### Work to be completed:
Find and copy every line in the records that includes the string "Each".

### Material for this exercise:
⟨
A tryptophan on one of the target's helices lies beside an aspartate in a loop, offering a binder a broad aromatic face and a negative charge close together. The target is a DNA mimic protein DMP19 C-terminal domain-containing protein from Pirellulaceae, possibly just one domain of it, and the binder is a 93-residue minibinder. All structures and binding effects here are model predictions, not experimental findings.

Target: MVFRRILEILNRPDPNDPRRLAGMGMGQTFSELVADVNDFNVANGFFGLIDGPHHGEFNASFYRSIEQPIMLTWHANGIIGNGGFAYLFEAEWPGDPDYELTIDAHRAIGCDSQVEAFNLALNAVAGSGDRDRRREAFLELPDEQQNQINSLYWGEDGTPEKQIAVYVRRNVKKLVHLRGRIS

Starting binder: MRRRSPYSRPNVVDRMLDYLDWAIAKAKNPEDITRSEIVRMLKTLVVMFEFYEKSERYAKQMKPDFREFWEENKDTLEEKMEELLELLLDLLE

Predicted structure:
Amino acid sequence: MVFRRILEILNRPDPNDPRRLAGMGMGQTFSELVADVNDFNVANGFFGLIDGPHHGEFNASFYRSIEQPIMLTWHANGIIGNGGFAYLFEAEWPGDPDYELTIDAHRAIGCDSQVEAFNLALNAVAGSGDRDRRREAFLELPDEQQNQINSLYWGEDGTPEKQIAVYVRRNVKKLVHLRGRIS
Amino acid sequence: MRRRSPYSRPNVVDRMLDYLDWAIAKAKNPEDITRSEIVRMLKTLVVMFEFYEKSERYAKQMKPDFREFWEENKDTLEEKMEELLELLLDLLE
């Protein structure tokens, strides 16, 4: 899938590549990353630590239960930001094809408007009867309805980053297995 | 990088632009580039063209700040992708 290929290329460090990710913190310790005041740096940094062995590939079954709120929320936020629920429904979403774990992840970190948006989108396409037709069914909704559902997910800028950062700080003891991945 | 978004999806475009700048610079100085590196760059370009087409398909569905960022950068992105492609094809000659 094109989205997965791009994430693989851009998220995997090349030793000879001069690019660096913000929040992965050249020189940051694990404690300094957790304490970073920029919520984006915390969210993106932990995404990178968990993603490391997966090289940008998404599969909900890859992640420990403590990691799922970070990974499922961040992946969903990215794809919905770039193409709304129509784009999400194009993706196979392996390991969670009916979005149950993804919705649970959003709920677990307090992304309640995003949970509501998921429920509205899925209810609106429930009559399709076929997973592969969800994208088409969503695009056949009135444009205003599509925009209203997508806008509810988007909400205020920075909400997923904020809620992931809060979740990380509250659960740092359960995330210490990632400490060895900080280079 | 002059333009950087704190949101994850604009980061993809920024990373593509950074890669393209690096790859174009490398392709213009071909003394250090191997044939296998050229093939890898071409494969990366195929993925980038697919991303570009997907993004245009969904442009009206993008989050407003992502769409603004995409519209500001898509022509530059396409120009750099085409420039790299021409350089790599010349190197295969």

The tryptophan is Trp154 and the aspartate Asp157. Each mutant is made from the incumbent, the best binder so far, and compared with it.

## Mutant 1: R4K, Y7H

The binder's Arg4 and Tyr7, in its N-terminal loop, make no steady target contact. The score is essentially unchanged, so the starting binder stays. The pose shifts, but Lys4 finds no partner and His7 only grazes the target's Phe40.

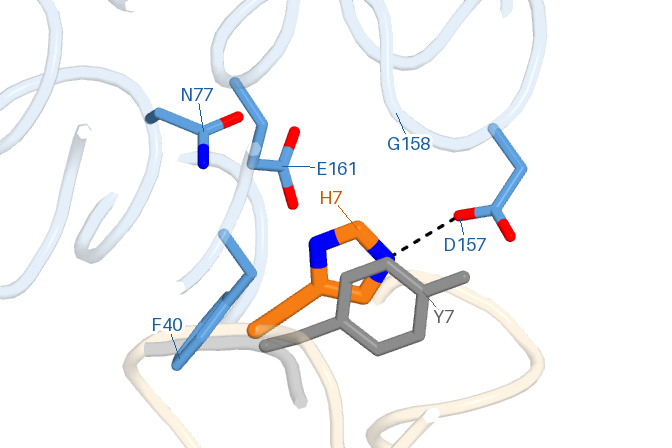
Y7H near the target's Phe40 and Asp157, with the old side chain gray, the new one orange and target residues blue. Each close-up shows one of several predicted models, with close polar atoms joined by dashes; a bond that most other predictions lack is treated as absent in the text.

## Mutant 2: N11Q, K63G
⟩
### Your response:
The tryptophan is Trp154 and the aspartate Asp157. Each mutant is made from the incumbent, the best binder so far, and compared with it.
Y7H near the target's Phe40 and Asp157, with the old side chain gray, the new one orange and target residues blue. Each close-up shows one of several predicted models, with close polar atoms joined by dashes; a bond that most other predictions lack is treated as absent in the text.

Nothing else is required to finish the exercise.